To evaluate the value of non-invasive prenatal testing(NIPT)for detecting rare autosomal trisomies in fetuses. We retrospectively analyzed the data of cases with rare autosomal trisomies detected by NIPT in our hospital from January, 2019 to April, 2023.Invasive prenatal diagnostic tests including chromosome karyotype analysis, chromosome microarray analysis, copy number variation sequencing, and fluorescence in situ hybridization were performed in all the cases after clinical counseling, and their test results and pregnancy outcomes were analyzed. Among 25 282 women receiving NIPT, 56(0.22%)were found to have high risks for rare autosomal trisomies in circulating plasma DNA.Trisomy 7 was the most frequently detected trisomy, accounting for 45% of the total cases(25/56), while trisomies 1, 4, 17, and 19 were not detected.Among the 46 cases with genetic results of the fetuses, 10 were identified to have true fetal mosaicism.The overall positive predictive value of NIPT was 22%(10/46)for rare autosomal trisomies, and 10% for trisomy 7(2/20).Of the 52 cases followed up for pregnancy outcomes, 33(63%)cases without fetal mosaicism resulted in normal live births, while 10 had unfavorable outcomes including fetal growth restriction, preterm birth, and maternal complications, and among them fetal growth restriction was the most typical and the earliest condition observed in these cases.Among the 22 followed up cases of non-true mosaicism for trisomy 7, 82% resulted in normal live births.

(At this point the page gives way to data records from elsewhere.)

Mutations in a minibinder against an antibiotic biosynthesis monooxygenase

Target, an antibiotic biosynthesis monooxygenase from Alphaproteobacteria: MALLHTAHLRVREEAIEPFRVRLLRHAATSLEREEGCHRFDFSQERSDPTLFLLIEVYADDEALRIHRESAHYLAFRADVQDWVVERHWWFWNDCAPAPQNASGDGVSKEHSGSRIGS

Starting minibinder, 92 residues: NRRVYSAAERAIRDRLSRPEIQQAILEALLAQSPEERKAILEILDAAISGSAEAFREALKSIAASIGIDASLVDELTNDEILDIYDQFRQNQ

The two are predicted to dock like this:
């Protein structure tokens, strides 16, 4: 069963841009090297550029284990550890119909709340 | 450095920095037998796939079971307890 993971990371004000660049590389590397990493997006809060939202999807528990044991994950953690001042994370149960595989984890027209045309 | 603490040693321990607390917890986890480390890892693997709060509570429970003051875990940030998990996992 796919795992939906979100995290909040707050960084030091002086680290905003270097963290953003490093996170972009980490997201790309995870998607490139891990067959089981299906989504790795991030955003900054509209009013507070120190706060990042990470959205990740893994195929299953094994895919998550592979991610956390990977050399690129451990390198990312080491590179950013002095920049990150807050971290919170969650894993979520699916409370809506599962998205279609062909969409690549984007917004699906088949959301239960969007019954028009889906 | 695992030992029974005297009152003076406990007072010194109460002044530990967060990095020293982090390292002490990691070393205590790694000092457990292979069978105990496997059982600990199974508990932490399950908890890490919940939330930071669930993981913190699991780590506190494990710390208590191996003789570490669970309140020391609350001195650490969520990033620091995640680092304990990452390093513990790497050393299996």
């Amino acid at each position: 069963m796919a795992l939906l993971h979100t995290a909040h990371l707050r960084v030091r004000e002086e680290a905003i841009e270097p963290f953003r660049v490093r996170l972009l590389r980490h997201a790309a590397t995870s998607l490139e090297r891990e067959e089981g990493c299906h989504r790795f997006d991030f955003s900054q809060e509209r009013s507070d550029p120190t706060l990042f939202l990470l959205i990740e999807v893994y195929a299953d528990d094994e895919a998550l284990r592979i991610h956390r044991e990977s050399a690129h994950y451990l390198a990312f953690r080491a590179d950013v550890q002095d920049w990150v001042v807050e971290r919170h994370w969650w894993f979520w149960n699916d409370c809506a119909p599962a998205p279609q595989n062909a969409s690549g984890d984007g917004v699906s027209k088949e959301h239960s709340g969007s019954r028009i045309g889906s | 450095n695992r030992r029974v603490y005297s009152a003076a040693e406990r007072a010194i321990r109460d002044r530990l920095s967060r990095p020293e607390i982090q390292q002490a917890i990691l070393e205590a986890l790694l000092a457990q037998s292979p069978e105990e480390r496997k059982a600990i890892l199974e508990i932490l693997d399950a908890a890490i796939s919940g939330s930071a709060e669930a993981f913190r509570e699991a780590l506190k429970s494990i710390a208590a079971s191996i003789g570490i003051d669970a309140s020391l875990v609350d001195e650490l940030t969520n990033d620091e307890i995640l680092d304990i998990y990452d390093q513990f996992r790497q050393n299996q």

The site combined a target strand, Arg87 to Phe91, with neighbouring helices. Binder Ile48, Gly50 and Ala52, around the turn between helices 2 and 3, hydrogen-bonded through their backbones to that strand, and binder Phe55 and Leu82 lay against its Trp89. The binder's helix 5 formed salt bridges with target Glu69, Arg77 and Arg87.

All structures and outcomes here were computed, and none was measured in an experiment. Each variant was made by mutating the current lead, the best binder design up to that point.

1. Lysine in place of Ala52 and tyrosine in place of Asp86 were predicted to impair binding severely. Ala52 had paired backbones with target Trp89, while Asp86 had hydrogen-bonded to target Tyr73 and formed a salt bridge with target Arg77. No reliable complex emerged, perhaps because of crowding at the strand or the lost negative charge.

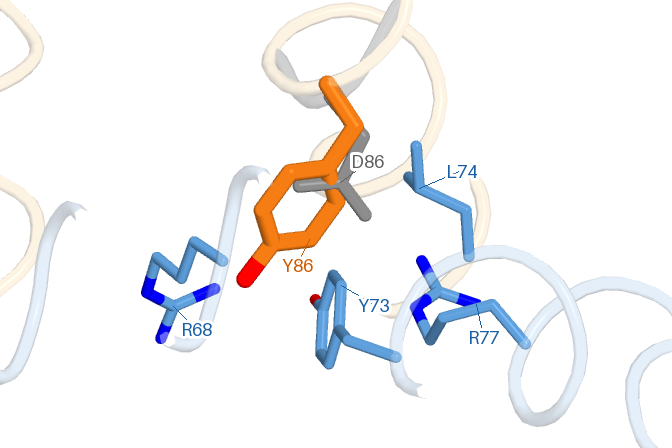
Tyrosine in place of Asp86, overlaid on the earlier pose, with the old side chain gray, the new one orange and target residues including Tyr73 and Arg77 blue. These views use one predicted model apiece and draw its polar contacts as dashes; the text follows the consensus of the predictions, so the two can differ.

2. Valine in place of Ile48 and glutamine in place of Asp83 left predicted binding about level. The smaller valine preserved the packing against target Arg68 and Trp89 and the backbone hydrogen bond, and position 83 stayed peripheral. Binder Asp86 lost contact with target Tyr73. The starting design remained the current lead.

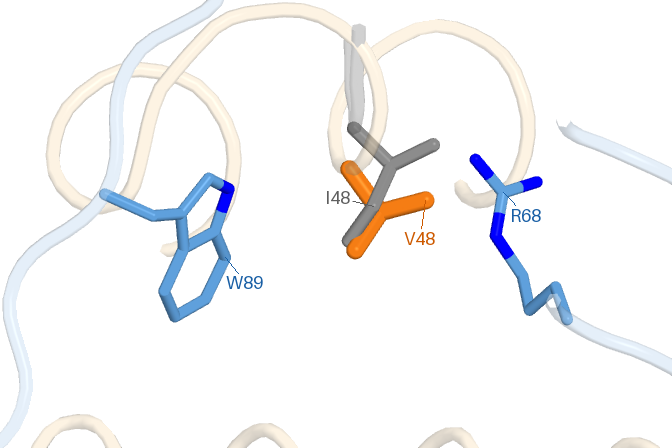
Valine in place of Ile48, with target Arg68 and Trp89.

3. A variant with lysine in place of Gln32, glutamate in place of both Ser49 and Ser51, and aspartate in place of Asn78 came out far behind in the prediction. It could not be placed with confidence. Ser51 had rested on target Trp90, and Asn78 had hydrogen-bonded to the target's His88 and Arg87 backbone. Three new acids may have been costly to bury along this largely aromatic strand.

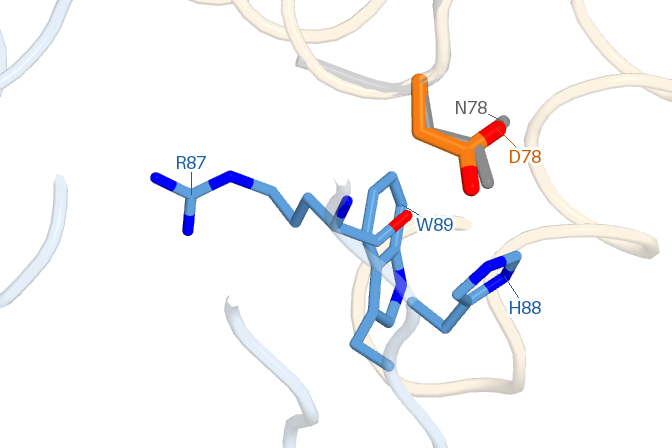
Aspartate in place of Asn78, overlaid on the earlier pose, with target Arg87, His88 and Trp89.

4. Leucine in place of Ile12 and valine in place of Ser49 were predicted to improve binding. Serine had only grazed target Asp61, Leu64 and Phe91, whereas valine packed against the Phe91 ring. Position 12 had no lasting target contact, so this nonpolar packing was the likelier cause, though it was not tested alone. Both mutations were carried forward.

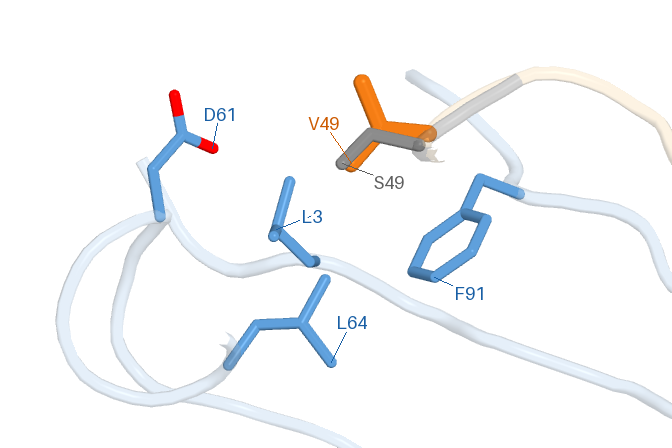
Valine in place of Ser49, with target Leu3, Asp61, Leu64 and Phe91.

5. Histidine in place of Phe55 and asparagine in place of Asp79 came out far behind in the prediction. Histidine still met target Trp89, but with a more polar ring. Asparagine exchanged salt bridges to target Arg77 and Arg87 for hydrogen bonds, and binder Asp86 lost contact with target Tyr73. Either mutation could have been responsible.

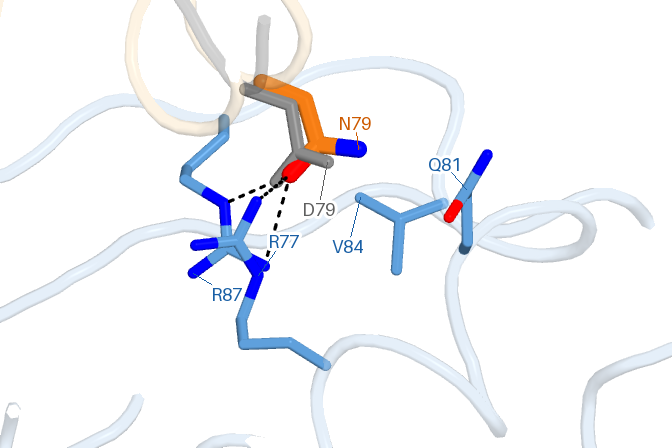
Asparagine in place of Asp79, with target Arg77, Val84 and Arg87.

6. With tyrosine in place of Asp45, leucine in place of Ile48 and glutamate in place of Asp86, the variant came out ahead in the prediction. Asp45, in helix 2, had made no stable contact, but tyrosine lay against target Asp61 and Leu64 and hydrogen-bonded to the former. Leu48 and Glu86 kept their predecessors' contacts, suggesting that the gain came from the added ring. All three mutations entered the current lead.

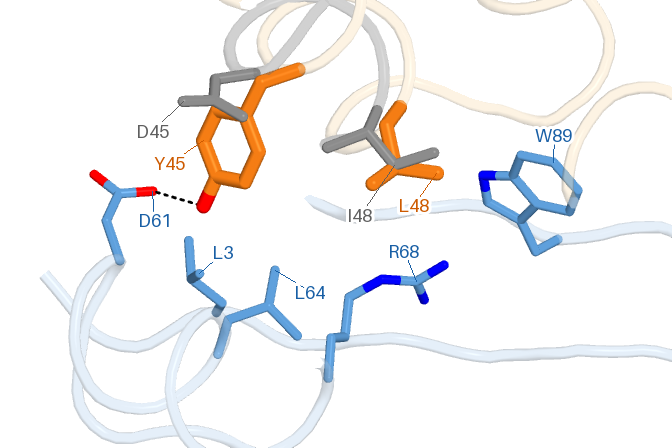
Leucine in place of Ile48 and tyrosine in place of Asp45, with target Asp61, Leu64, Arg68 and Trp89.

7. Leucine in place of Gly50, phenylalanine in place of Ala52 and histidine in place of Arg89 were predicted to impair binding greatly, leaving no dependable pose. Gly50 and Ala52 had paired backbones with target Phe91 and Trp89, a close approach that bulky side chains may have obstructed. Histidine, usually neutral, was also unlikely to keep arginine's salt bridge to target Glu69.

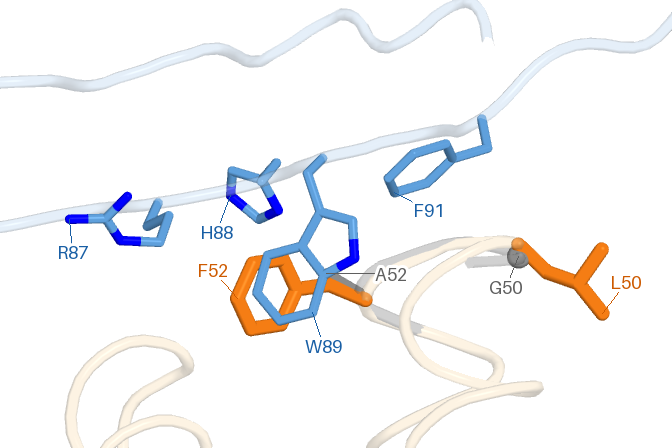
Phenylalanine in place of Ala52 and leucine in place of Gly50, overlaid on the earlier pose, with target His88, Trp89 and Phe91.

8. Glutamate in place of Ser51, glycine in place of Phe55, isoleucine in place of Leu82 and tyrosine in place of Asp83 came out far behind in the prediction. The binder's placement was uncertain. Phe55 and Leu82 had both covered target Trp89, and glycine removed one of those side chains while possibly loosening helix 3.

NIPT increases the detection rate of true fetal mosaicism but with a low positive predictive value.Most of the cases with non-true mosaicism, particularly trisomy 7, can have favorable outcomes.NIPT can also be useful in identifying causes of fetal growth restriction in the second and third trimesters when invasive prenatal testing does not reveal abnormalities.